-- WORK TO COMPLETE --
Every line from the one containing "At the outset, VH" to the end of the data below should be copied exactly, but pictures should not.

-- RECORDS --

•••••

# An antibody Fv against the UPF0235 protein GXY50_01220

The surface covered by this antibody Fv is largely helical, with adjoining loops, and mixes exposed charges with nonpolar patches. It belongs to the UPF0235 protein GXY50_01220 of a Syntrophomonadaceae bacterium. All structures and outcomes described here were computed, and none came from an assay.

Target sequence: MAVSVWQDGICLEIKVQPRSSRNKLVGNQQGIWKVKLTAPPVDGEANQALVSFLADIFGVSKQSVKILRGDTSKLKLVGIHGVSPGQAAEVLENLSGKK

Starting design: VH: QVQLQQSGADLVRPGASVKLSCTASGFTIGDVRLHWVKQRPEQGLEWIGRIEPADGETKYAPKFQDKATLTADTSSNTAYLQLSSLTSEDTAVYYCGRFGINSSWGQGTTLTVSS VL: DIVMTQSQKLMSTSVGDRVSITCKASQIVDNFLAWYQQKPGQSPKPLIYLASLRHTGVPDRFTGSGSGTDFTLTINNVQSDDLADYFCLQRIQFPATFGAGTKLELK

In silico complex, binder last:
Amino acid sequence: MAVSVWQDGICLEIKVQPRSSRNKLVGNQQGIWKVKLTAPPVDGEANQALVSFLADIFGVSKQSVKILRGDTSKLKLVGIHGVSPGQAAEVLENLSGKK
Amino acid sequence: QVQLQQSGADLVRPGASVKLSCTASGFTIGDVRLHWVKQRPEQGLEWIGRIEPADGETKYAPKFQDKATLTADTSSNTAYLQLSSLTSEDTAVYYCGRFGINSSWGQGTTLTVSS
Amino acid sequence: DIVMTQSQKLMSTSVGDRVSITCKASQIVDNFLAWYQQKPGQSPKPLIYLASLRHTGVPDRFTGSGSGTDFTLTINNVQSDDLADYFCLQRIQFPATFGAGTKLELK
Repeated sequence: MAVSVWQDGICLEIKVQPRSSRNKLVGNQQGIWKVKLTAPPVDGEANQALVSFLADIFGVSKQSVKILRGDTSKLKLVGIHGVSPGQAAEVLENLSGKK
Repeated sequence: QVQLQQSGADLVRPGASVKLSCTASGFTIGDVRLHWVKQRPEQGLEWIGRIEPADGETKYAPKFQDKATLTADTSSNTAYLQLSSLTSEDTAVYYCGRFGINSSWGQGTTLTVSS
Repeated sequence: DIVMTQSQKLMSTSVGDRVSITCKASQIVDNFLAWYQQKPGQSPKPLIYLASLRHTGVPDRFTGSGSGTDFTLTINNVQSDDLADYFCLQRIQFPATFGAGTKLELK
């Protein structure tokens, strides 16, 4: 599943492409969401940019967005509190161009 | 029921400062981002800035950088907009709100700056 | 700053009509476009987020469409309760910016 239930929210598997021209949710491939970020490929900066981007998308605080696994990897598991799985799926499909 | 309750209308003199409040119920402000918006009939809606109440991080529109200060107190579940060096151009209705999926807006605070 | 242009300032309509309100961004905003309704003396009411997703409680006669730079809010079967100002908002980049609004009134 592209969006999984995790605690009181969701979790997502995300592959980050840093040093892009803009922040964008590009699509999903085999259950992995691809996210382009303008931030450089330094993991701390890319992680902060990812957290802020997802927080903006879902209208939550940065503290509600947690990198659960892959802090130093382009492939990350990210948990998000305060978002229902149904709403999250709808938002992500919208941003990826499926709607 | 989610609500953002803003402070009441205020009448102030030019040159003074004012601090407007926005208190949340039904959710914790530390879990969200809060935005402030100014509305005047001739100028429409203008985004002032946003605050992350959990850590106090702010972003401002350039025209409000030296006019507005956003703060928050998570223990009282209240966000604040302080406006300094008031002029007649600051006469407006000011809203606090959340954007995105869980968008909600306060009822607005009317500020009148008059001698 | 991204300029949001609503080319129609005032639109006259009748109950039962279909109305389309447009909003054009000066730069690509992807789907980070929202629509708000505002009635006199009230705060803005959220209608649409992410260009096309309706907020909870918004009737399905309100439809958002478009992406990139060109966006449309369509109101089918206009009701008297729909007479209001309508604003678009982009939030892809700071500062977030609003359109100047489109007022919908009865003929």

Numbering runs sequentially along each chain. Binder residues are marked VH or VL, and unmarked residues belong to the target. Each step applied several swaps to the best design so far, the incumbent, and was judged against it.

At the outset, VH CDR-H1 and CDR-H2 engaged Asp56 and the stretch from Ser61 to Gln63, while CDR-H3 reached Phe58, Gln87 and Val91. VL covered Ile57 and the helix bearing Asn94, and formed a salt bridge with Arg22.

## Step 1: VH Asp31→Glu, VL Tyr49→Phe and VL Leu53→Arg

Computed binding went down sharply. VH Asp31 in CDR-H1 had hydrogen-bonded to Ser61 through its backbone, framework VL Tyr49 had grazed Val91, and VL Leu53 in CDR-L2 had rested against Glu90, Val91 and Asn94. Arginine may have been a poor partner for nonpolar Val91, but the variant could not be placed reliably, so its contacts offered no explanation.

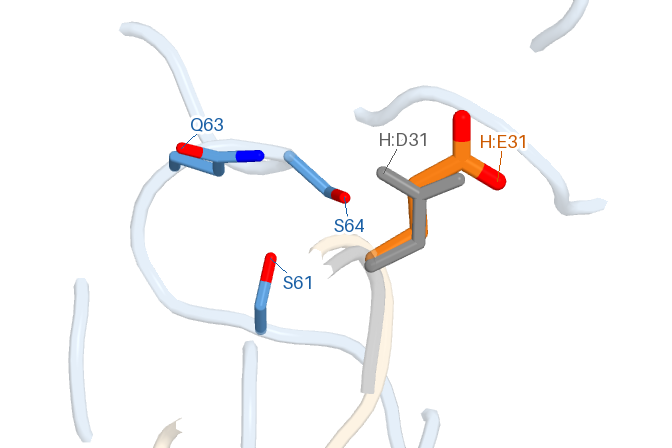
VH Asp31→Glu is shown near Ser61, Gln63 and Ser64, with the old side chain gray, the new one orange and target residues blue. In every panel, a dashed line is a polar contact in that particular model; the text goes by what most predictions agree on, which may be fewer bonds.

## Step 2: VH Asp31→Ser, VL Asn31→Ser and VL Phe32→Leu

•••••

-- OUTPUT FOR THIS EXERCISE --
At the outset, VH CDR-H1 and CDR-H2 engaged Asp56 and the stretch from Ser61 to Gln63, while CDR-H3 reached Phe58, Gln87 and Val91. VL covered Ile57 and the helix bearing Asn94, and formed a salt bridge with Arg22.

## Step 1: VH Asp31→Glu, VL Tyr49→Phe and VL Leu53→Arg

Computed binding went down sharply. VH Asp31 in CDR-H1 had hydrogen-bonded to Ser61 through its backbone, framework VL Tyr49 had grazed Val91, and VL Leu53 in CDR-L2 had rested against Glu90, Val91 and Asn94. Arginine may have been a poor partner for nonpolar Val91, but the variant could not be placed reliably, so its contacts offered no explanation.

VH Asp31→Glu is shown near Ser61, Gln63 and Ser64, with the old side chain gray, the new one orange and target residues blue. In every panel, a dashed line is a polar contact in that particular model; the text goes by what most predictions agree on, which may be fewer bonds.

## Step 2: VH Asp31→Ser, VL Asn31→Ser and VL Phe32→Leu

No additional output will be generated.